El calderón musical no suspende la realidad, pero la deja en suspenso o suspensión, albergándola en el horizonte más amplio del ser. No se trata pues de un cierre categorial, sino de un cierre trascendental: en donde el cierre significa el dolor o sinsentido, y su trascendencia mienta la apertura del sentido. La clave está en que el cierre es real, como el propio dolor físico, mientras que la apertura es simbólica, a modo de duelo anímico o surreal: meta-físico. De este modo, el dolor de ser hombre se reconvierte en el duelo de existir: en su doble sentido de duelo oscuro y duelo luminoso, cerrazón dolorosa y abrimiento gozoso.
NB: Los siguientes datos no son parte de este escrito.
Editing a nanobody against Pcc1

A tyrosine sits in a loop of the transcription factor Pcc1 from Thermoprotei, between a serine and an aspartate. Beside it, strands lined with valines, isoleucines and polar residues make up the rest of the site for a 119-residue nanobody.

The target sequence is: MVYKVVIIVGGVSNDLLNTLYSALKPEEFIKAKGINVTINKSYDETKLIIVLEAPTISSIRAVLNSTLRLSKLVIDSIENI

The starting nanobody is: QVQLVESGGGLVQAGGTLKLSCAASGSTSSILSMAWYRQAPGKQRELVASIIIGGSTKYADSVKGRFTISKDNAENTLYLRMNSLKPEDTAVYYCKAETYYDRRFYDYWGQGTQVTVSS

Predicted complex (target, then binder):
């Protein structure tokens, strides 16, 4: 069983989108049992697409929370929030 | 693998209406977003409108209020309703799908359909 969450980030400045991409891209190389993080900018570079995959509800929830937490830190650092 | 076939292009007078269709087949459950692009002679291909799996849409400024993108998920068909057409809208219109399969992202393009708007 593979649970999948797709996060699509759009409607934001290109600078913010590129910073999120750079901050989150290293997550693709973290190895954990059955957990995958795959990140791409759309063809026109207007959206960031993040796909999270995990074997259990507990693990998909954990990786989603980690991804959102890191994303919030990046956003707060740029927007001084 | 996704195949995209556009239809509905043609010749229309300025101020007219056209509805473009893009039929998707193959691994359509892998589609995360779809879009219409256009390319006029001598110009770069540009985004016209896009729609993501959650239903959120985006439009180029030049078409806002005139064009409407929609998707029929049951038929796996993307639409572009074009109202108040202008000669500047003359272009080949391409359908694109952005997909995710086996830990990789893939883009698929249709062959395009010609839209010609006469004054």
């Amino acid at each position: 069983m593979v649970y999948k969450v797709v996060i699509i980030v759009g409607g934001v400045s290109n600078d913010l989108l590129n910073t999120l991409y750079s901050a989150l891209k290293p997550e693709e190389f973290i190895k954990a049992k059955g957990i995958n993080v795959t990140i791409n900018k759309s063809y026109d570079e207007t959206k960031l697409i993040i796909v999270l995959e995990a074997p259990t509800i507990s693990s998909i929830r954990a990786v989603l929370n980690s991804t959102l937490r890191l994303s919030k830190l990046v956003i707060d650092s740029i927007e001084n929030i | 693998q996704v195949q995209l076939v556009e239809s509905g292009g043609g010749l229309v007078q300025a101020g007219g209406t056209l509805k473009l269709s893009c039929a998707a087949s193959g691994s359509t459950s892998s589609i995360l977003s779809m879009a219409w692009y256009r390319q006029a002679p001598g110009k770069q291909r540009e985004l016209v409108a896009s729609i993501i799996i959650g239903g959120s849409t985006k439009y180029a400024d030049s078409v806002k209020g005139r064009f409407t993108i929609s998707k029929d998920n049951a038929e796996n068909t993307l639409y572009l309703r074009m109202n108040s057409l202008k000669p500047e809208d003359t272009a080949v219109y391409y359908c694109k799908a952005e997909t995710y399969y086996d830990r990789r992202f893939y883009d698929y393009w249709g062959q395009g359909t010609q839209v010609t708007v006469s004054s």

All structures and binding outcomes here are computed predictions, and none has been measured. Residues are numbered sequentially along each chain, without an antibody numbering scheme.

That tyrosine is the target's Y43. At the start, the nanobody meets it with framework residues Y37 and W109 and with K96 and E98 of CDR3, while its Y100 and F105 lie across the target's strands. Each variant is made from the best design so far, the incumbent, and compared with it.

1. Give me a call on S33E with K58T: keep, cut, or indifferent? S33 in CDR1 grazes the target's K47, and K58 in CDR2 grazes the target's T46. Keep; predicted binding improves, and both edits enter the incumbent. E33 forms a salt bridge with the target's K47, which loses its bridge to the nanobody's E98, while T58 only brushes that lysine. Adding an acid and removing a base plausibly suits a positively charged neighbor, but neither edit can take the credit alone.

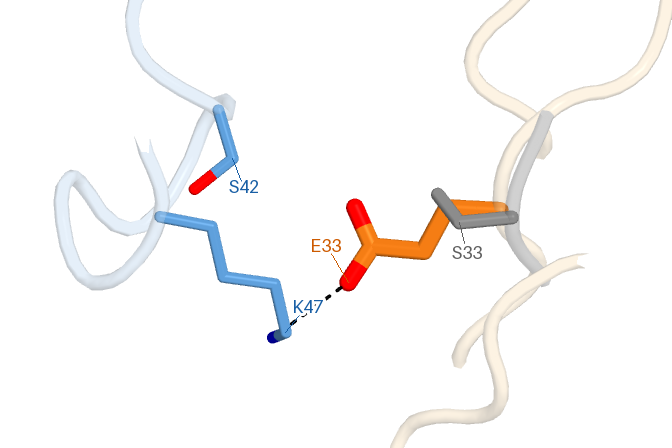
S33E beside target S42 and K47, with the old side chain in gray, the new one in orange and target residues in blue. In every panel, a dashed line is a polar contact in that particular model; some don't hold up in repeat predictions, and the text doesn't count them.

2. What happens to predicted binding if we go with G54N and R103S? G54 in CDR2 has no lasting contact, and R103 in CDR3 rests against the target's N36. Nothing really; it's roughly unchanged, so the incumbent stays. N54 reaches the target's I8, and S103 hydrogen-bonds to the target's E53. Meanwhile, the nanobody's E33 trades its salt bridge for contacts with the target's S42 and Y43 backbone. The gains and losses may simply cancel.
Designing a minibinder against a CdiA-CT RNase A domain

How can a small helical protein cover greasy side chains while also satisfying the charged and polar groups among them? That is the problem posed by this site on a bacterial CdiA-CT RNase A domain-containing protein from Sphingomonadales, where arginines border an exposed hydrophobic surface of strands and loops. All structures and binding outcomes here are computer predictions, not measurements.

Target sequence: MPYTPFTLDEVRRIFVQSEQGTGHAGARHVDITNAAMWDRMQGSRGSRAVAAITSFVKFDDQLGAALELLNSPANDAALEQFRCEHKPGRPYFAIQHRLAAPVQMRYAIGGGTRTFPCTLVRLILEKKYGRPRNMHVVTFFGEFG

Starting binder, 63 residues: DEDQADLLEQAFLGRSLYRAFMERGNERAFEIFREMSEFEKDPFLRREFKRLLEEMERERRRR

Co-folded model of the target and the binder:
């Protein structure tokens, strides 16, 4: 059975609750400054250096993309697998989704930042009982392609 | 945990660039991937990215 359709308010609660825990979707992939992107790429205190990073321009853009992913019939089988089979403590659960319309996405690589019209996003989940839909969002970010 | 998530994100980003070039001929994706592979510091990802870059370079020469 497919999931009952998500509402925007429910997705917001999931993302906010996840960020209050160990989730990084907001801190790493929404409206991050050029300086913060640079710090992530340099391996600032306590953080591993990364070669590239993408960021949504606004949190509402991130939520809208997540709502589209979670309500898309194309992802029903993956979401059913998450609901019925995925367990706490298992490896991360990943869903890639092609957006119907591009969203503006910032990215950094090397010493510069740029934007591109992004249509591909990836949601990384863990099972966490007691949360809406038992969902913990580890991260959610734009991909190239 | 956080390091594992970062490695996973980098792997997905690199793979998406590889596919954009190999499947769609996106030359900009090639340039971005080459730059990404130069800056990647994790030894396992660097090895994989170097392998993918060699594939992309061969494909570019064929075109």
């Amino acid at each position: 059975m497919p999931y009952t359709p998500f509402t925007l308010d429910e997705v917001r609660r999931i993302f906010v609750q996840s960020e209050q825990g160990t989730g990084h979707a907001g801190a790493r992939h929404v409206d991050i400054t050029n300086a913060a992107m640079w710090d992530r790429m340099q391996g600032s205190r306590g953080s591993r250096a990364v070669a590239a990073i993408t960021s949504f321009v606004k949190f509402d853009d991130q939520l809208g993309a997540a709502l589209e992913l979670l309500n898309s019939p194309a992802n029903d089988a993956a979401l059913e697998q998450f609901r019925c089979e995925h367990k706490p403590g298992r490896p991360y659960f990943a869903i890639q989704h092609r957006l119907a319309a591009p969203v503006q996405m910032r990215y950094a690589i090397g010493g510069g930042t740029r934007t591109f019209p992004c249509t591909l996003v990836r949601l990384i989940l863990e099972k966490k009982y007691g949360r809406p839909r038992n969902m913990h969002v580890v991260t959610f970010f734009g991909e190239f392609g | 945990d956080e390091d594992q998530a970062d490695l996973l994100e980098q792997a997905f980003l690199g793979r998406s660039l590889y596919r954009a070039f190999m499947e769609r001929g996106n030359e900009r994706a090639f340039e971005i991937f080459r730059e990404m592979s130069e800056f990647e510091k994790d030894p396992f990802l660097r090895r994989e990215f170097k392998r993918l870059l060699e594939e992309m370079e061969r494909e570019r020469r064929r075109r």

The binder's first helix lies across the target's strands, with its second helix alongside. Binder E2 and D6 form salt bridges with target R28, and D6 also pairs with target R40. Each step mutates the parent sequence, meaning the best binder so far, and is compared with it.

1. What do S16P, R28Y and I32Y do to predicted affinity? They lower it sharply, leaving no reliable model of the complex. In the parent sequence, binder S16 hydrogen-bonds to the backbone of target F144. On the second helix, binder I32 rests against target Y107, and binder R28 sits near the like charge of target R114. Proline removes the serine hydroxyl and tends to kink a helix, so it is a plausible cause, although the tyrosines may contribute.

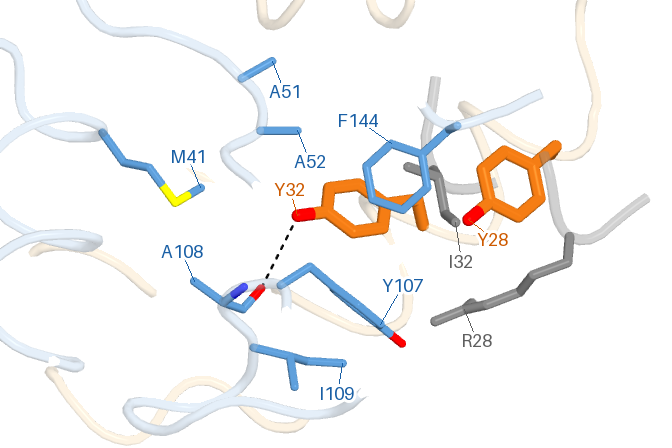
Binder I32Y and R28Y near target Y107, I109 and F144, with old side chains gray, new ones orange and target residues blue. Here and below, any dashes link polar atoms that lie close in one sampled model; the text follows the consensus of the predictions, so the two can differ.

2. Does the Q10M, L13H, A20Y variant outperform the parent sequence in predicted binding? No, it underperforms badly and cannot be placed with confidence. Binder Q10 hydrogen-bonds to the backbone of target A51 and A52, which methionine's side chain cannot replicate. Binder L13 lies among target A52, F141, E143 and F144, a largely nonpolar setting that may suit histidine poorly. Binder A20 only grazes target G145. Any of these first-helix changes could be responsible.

En la pintura contemporánea de F. Bacon cabe encontrar el sintomático proceso de trasfiguración del mal y de sublimación de la fealdad, así como la correspectiva desublimación del bien y la desfiguración de la belleza. Asistimos hoy a la experiencia contrapuesta del dolor y del sentido, pero se trata de una experiencia compuesta: la diferencia radica en que el sentido duele en el alma y el dolor se siente en el cuerpo. Dolor del sentido y sentido del dolor revertido en duelo: el doble juego de existir, la conjugación de los opuestos, el dolor sentido y el sentido dolido de la existencia. El hombre yace atrapado entre los contrarios, mas no se trata de liberarlos sino de religarlos coímplicemente. Pues la liberación del hombre depende de la religación de esos contrarios contraídos: solo así el sentido abre el dolor para que no se pudra, mientras que el dolor arraiga el sentido para que no se volatilice.